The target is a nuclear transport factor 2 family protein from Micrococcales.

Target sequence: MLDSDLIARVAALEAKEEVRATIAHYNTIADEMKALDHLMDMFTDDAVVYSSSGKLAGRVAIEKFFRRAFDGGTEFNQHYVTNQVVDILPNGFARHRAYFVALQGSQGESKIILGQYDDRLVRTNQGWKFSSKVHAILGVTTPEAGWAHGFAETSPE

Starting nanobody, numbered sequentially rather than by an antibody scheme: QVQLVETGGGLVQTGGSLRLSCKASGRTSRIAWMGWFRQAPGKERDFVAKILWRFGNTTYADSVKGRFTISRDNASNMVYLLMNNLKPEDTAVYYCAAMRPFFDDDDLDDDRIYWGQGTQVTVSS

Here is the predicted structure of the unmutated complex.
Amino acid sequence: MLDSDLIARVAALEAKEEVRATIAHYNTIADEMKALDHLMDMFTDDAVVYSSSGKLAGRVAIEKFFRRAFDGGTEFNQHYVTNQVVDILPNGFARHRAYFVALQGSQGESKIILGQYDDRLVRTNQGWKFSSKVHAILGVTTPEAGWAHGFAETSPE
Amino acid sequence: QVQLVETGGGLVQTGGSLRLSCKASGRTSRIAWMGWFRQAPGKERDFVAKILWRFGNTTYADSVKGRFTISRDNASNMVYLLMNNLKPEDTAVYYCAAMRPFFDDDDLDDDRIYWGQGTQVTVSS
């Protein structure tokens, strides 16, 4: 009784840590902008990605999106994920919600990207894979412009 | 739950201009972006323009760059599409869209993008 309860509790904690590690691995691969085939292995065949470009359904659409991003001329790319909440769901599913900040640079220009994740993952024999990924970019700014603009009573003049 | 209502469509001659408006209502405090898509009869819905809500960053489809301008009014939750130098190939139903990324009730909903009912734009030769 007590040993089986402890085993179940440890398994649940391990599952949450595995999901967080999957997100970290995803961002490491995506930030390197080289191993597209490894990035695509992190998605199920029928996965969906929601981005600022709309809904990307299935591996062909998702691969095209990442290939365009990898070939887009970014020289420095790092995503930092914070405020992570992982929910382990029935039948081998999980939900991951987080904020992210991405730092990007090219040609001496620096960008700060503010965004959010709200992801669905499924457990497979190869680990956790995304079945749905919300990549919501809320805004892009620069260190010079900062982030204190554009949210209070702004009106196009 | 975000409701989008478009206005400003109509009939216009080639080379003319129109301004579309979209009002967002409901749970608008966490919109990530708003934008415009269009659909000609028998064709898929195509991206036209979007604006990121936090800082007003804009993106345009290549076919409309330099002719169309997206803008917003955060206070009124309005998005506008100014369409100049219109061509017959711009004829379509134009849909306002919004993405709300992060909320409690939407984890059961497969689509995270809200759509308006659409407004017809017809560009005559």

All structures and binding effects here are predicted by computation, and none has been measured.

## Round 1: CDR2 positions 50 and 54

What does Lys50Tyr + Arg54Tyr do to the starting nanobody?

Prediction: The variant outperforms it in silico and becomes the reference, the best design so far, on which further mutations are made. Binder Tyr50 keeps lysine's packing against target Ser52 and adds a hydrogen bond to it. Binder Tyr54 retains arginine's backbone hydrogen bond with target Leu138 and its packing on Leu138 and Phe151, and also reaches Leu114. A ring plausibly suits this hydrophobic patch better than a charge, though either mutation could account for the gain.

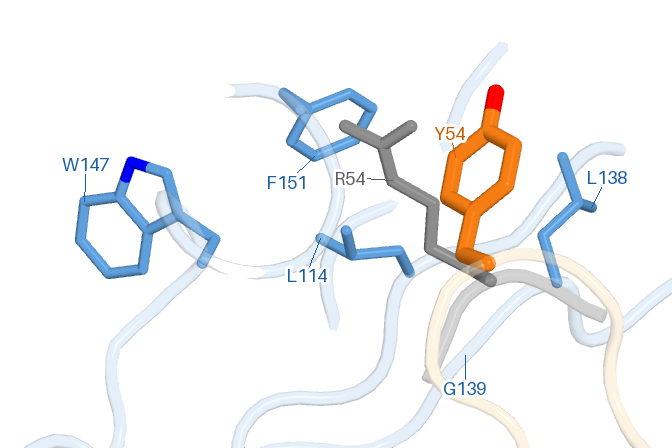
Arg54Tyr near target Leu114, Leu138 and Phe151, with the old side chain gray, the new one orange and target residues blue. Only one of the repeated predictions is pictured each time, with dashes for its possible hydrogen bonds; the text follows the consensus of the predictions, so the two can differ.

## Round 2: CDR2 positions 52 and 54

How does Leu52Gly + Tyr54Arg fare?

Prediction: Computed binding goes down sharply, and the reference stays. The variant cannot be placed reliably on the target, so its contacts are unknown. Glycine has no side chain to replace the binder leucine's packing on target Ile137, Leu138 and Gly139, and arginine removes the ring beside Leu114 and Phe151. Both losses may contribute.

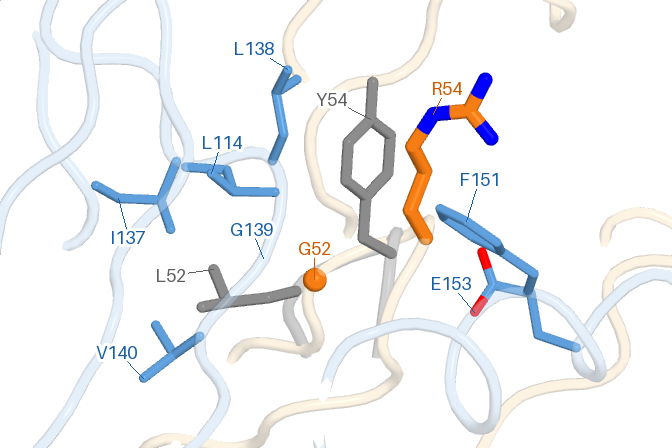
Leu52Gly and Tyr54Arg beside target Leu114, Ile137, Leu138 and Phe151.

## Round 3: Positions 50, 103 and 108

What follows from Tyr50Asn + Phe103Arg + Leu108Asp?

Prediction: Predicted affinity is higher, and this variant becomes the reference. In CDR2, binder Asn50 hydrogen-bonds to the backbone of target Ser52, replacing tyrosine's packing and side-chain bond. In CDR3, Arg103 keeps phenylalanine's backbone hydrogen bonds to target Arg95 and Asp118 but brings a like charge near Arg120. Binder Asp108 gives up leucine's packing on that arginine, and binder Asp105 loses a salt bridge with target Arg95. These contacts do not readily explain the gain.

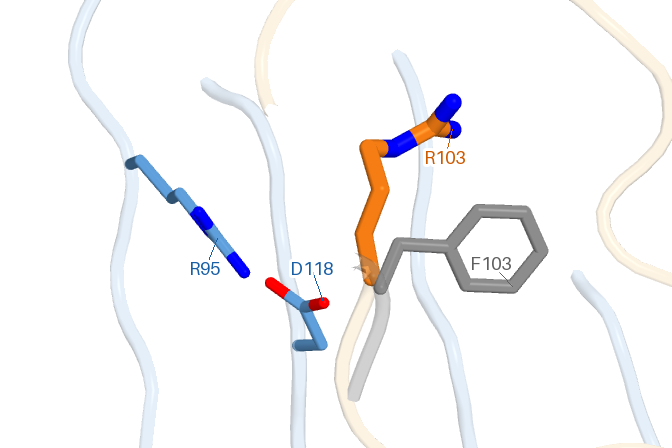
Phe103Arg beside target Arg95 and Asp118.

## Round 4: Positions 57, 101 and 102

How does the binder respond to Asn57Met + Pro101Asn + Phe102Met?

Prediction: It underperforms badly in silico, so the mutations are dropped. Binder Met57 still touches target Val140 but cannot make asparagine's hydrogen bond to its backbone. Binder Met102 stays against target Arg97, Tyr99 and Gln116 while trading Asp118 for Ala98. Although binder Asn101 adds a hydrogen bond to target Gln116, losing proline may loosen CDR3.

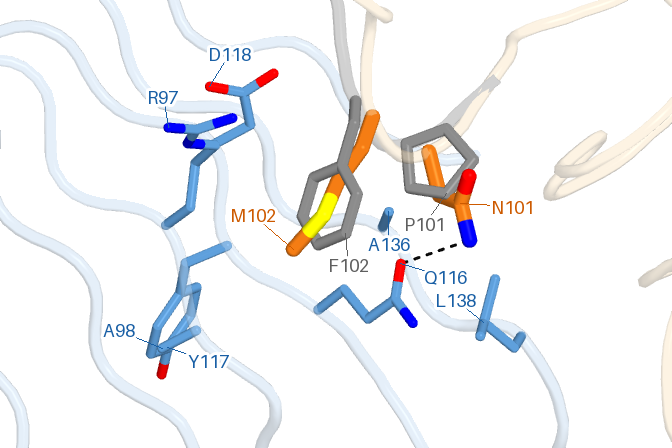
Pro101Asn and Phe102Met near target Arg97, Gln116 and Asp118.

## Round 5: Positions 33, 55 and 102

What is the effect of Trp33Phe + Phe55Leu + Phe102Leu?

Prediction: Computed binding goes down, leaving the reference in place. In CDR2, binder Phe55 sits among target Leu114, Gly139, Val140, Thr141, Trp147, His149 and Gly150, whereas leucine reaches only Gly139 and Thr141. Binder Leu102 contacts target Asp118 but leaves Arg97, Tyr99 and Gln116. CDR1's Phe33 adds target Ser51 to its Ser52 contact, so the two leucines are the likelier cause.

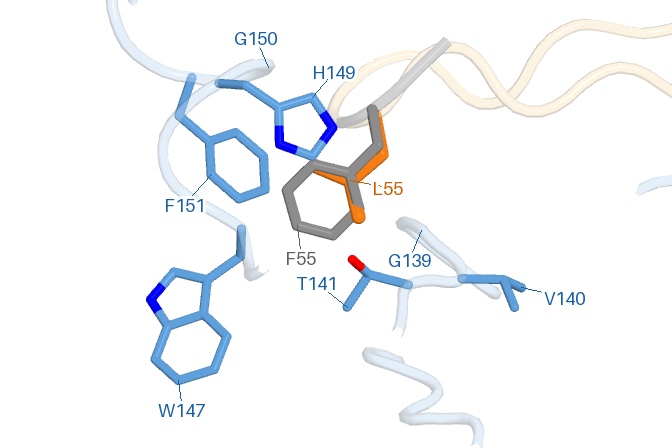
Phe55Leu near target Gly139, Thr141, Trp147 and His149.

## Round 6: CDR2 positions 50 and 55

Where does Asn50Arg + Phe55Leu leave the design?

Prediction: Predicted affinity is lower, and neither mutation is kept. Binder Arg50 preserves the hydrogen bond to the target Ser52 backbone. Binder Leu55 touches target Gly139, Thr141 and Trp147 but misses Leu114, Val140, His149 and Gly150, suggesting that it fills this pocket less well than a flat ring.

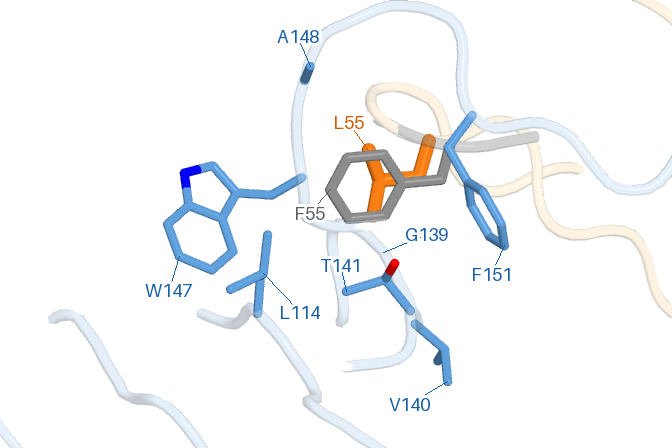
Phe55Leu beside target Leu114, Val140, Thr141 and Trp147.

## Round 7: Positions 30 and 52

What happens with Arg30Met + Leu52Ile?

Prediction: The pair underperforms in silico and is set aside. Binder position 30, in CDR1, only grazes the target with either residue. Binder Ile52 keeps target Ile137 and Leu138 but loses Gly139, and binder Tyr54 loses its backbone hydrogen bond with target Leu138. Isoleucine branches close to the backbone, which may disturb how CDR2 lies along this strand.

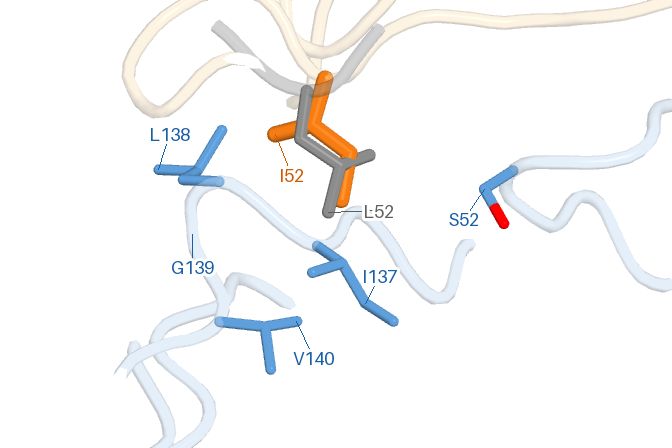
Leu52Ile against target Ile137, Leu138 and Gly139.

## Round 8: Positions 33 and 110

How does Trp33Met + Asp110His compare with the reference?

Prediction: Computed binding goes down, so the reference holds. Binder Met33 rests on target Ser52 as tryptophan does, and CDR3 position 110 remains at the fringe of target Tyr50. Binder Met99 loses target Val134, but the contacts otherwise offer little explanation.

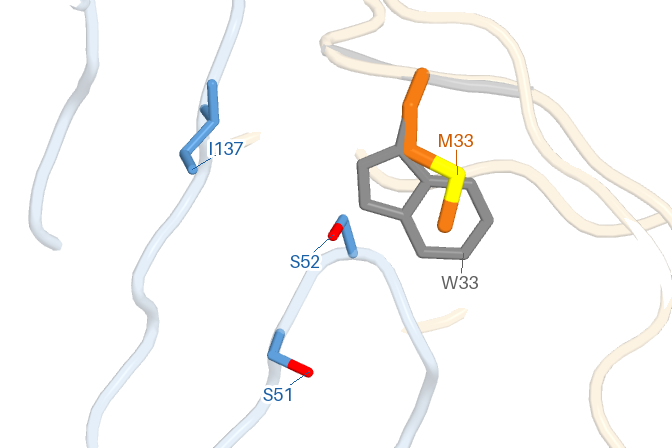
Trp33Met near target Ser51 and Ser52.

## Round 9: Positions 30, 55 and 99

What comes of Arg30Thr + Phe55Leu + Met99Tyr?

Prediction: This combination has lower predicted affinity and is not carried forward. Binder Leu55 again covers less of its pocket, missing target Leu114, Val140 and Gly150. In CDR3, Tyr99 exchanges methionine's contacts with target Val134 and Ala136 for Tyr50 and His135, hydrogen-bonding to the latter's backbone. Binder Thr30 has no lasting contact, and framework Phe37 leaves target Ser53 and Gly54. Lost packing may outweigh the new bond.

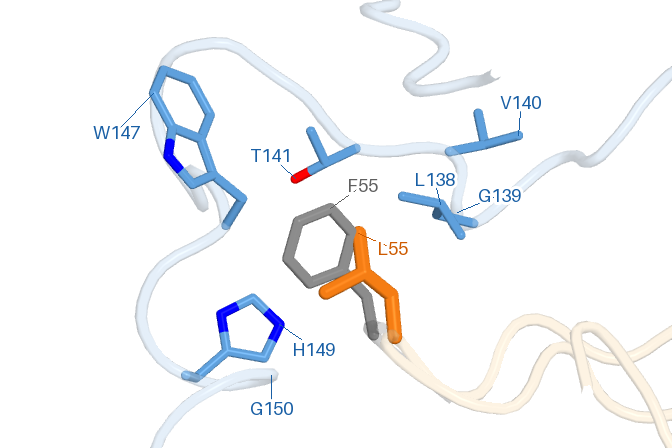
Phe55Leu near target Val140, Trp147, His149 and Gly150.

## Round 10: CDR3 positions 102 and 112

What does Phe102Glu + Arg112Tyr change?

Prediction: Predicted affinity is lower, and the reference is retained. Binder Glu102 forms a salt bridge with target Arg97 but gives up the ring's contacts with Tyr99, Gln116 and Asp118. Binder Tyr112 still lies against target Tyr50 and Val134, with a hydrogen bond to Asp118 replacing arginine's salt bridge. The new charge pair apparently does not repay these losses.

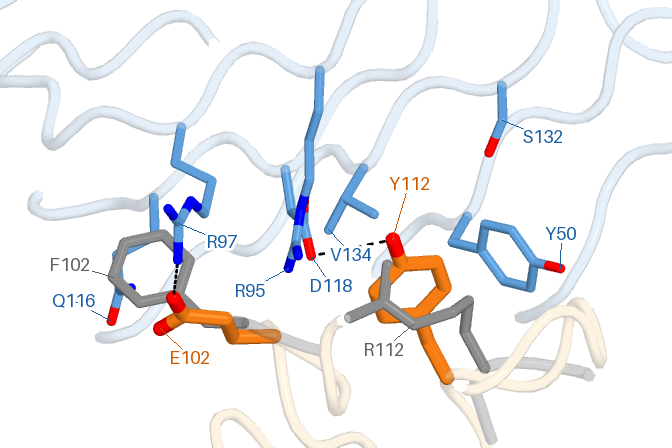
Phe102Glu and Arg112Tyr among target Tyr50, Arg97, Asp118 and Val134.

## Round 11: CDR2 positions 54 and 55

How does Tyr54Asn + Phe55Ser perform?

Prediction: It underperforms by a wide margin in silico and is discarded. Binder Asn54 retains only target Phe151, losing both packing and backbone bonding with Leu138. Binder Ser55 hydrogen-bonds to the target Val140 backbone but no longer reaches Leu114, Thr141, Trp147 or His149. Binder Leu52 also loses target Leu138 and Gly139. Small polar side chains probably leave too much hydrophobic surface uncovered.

EXERCISE
Tally the lines of the data that hold the string "becomes". Answer with the number and nothing more.

WRITTEN REPLY
2